What I remember from those long ago summers was that the trick to treading water was focusing on a point on shore and keeping your eye on that. Don’t start spinning around – you’ll just waste energy. Don’t close your eyes or the water will be in your ears before you realize it. Just find your place on shore and wait for the lifeguard to blow the whistle.
I have my place on shore in my sights. It’s literally my happiest place on earth, the one location I’d choose to be if I had to pick one and never leave. We’re taking a family vacation once again to our favorite little resort on the coast of Maine, Linekin Bay Resort.
The thought of clean white sheets, smelling salt air, pine tree shade, and literally sailing away from all my stress for a few hours a day is keeping me going right now.
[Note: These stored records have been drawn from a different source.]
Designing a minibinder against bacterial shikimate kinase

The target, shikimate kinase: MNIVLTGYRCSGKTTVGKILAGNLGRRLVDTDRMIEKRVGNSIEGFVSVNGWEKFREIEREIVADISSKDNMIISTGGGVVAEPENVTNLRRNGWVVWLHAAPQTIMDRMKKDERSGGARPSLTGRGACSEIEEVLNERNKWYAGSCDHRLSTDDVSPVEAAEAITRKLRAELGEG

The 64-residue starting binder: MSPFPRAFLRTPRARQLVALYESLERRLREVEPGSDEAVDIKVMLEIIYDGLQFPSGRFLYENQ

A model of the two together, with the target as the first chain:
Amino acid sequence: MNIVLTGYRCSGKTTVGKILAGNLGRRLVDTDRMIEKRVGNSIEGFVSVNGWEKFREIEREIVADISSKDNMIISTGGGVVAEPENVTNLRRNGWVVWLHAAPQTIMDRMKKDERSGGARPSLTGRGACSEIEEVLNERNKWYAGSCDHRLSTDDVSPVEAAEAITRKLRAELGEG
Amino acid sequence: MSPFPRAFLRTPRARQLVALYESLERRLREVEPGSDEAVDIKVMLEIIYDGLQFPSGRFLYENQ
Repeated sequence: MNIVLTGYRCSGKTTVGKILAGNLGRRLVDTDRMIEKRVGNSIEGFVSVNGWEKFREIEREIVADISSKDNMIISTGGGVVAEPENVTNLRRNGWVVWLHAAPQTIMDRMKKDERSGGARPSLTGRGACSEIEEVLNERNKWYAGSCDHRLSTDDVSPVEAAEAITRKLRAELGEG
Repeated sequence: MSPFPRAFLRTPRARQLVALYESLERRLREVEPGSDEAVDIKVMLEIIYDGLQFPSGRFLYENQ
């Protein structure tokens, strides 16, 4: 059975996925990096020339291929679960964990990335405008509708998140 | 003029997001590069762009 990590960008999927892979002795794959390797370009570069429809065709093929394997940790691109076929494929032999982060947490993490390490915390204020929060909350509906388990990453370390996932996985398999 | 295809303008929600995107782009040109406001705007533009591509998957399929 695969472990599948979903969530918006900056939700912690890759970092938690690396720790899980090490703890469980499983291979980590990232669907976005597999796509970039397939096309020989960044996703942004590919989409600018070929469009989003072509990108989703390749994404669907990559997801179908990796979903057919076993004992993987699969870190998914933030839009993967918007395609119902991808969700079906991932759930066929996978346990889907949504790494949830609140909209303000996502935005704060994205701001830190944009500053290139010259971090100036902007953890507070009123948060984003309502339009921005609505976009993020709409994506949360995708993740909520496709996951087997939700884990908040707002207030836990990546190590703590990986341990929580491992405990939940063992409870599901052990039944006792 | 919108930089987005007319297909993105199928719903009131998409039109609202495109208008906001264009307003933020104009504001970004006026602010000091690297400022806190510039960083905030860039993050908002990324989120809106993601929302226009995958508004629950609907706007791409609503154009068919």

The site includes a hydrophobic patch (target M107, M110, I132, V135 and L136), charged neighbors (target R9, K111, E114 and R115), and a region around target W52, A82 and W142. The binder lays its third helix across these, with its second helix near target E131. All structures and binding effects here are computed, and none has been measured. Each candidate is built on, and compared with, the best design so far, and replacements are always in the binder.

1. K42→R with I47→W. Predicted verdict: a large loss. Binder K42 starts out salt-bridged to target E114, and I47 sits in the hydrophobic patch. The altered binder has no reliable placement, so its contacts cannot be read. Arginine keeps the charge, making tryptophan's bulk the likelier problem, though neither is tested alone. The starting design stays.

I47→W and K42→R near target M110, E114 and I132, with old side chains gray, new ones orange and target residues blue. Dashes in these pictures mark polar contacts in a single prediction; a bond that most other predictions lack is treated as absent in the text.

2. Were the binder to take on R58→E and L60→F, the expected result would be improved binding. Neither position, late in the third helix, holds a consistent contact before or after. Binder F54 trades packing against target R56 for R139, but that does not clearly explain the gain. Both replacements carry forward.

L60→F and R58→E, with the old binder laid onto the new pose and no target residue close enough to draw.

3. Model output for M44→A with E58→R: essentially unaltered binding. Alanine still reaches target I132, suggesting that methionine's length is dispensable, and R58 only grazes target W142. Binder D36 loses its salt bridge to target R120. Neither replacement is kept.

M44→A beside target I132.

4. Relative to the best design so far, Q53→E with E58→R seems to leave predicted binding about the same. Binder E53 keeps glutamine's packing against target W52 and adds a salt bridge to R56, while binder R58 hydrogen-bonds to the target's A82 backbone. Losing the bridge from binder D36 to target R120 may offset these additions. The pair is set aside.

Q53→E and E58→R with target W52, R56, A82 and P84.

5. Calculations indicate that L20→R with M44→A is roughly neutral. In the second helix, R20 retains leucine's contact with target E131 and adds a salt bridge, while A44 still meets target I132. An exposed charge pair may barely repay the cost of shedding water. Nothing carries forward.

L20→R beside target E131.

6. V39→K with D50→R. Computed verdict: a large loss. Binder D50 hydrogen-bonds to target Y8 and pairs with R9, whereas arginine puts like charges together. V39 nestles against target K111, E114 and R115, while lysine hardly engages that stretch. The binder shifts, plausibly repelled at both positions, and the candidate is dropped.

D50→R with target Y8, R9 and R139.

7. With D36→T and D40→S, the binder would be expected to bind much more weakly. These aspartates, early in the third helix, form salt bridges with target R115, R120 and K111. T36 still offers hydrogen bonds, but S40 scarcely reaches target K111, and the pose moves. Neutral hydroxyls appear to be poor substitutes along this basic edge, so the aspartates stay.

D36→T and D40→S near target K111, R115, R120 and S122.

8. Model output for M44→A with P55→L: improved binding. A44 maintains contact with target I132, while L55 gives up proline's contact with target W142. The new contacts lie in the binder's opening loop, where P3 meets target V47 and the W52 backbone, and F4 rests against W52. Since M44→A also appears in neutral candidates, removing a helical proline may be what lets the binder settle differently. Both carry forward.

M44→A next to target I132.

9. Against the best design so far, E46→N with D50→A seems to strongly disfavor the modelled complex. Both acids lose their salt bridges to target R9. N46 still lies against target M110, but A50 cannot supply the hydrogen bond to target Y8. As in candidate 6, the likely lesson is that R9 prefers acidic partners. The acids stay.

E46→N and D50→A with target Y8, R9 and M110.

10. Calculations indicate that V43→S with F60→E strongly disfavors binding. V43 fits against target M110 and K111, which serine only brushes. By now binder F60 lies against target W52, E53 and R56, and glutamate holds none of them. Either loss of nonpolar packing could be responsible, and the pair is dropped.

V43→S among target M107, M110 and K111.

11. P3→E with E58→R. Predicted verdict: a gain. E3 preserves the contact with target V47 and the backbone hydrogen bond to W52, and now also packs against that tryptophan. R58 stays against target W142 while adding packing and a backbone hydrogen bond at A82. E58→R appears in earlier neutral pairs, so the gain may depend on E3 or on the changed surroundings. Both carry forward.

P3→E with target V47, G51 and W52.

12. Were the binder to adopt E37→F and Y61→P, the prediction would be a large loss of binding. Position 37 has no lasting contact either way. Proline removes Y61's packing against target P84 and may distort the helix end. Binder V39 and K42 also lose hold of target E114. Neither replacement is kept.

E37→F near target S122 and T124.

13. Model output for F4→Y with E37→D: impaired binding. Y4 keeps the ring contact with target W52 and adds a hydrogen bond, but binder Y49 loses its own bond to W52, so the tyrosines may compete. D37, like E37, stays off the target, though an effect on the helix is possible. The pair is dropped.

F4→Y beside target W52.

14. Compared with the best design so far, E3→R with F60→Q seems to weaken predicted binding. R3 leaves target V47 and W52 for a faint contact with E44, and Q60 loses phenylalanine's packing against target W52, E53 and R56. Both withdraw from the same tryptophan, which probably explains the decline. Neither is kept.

I was talking with a friend about why I love this place so much, why it’s the place I imagine whenever I am told to “think of a relaxing spot…” For someone who is as busy as me, the sheer joy I get from being at Linekin is the lack of schedule.
There’s nothing I have to do at any given time. The breakfast bell rings at 7:30 but that’s only a signal that there’s an hour left util the oatmeal is done for the day. I can sign up for a sailing lesson and am told “OK, come after lunch and one of the boat boys will meet you.” Not “Come at 2:30″ or “See you at 1:45.” Nope, just come on down to the dock after lunch sometime.
Even excursions have the air of “eh, we’ll get to it” about them. Who wants ice cream? Ok, if you want some, meet on my porch in 15 minutes with shoes on. (The assumption being that not everyone is ever wearing shoes at any given time, naturally.) When are we going to Freeport? Maybe tomorrow, we’ll see if it rains.
The week of pure unscheduled-ness is a real tonic to me. The good food and fun stuff to do is a bonus.
After a summer of treading water, a week in Maine is the lifeguard pulling up in her flat-bottomed boat and saying “Good job! You did it! Now come sit on shore and relax for a while.”